TRY IT:
Going line by line through the records below, write out everything starting with the line containing "Round 1. What" and going on through the line containing "Round 4. What", exactly and inclusively. Pictures do not go in.

RECORDS SHOWN:
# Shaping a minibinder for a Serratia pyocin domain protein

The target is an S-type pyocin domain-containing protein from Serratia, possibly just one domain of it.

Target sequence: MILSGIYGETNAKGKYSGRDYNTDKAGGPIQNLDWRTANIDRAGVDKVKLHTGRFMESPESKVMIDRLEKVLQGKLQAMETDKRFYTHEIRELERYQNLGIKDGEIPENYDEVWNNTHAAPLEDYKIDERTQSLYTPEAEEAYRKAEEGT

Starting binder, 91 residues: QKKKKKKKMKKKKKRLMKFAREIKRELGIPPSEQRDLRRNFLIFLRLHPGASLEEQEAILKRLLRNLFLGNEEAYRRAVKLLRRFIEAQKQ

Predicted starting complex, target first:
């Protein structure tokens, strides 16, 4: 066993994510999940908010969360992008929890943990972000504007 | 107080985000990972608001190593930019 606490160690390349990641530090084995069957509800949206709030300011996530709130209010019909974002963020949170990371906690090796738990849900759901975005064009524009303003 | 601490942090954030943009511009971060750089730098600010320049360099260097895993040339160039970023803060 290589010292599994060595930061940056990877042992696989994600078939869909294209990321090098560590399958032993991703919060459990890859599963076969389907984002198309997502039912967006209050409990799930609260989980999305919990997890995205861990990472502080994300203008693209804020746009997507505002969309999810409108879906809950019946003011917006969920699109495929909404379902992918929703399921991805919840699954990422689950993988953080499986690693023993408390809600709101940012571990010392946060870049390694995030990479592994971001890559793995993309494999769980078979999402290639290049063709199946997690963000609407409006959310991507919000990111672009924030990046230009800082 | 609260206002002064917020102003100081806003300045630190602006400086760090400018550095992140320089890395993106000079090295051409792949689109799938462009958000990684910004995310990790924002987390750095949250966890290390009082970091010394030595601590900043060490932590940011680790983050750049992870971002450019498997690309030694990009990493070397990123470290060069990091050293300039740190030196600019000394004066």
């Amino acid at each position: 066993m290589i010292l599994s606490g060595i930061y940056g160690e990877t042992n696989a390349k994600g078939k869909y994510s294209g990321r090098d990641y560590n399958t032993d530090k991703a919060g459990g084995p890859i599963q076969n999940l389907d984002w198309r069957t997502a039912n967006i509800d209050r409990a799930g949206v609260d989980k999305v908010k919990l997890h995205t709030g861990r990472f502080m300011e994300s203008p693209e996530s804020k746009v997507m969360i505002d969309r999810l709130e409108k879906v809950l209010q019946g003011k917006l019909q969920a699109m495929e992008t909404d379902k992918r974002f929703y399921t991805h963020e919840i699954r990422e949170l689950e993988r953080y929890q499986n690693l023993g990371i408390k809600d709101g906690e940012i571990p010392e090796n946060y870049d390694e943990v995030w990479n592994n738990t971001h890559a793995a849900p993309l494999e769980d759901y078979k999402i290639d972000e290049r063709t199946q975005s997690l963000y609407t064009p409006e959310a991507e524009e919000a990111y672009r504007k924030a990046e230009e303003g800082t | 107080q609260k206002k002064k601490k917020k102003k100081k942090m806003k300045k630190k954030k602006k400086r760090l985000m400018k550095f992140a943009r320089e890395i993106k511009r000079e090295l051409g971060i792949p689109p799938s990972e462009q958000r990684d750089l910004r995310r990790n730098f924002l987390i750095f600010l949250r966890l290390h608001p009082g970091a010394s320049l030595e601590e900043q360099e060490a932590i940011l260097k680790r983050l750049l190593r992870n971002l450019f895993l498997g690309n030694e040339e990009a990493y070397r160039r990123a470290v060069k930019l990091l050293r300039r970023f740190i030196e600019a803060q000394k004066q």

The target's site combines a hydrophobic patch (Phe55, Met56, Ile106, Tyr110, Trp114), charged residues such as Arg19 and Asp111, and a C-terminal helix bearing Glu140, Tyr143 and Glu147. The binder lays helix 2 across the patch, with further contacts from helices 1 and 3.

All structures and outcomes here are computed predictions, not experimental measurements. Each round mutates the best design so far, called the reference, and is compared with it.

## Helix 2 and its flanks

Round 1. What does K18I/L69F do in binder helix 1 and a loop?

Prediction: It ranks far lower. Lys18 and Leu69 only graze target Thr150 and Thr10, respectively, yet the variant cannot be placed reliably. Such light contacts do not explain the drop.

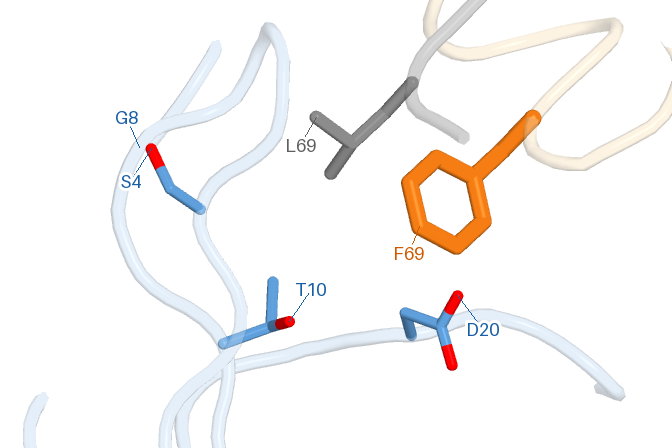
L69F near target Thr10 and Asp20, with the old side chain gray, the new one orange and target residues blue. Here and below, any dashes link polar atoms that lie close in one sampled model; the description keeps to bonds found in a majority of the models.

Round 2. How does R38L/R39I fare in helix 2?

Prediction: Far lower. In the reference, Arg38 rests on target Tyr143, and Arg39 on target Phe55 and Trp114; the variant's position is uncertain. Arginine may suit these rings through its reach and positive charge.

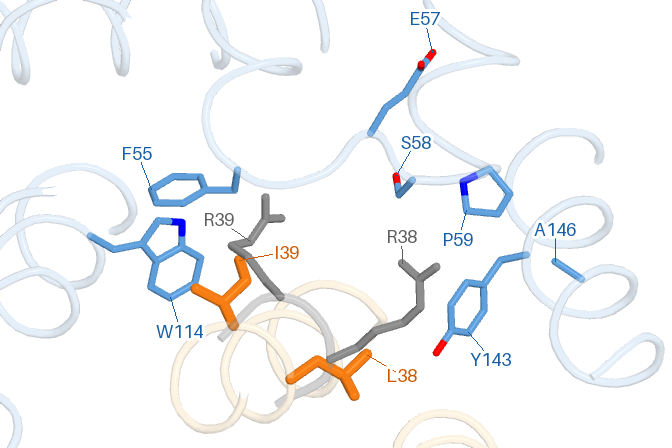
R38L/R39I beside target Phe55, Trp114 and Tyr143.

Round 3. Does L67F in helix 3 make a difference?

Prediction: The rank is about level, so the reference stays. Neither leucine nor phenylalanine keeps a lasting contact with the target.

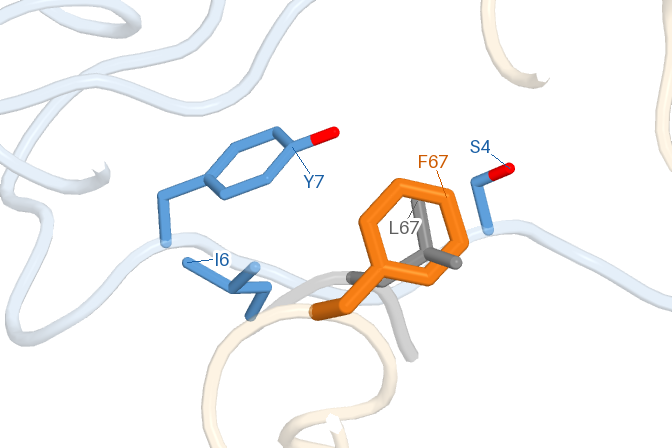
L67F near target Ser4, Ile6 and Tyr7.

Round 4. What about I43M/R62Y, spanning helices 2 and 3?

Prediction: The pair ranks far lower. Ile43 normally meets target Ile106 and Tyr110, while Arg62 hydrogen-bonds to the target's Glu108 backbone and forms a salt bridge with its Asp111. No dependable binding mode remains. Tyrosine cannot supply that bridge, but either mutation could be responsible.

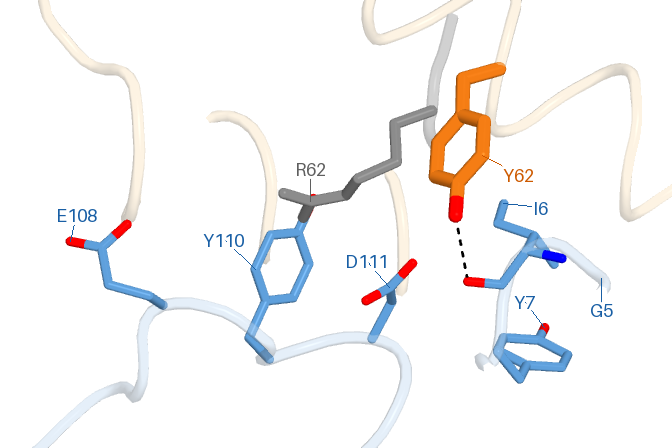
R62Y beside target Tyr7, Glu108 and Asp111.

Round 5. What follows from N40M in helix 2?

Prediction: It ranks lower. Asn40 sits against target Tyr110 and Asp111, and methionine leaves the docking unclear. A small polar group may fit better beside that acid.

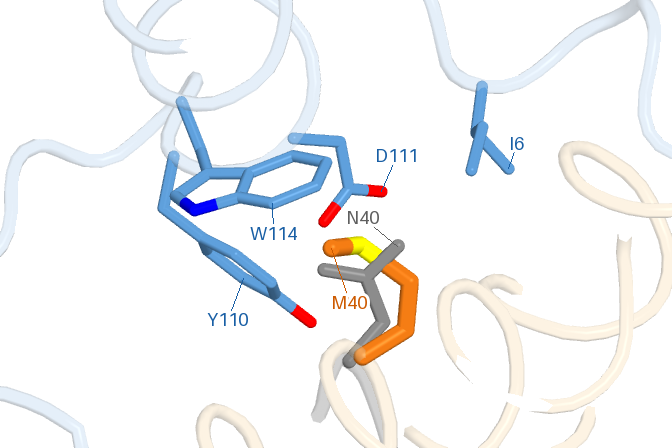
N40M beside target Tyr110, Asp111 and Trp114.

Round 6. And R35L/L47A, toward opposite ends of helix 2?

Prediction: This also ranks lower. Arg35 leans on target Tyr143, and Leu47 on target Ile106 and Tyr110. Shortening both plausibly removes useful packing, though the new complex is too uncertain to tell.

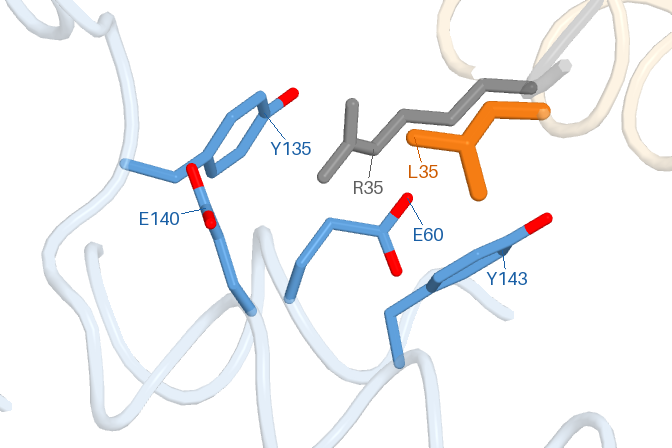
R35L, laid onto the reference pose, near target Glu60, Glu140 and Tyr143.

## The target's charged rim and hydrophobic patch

SOLVED PROBLEM:
Round 1. What does K18I/L69F do in binder helix 1 and a loop?

Prediction: It ranks far lower. Lys18 and Leu69 only graze target Thr150 and Thr10, respectively, yet the variant cannot be placed reliably. Such light contacts do not explain the drop.

L69F near target Thr10 and Asp20, with the old side chain gray, the new one orange and target residues blue. Here and below, any dashes link polar atoms that lie close in one sampled model; the description keeps to bonds found in a majority of the models.

Round 2. How does R38L/R39I fare in helix 2?

Prediction: Far lower. In the reference, Arg38 rests on target Tyr143, and Arg39 on target Phe55 and Trp114; the variant's position is uncertain. Arginine may suit these rings through its reach and positive charge.

R38L/R39I beside target Phe55, Trp114 and Tyr143.

Round 3. Does L67F in helix 3 make a difference?

Prediction: The rank is about level, so the reference stays. Neither leucine nor phenylalanine keeps a lasting contact with the target.

L67F near target Ser4, Ile6 and Tyr7.

Round 4. What about I43M/R62Y, spanning helices 2 and 3?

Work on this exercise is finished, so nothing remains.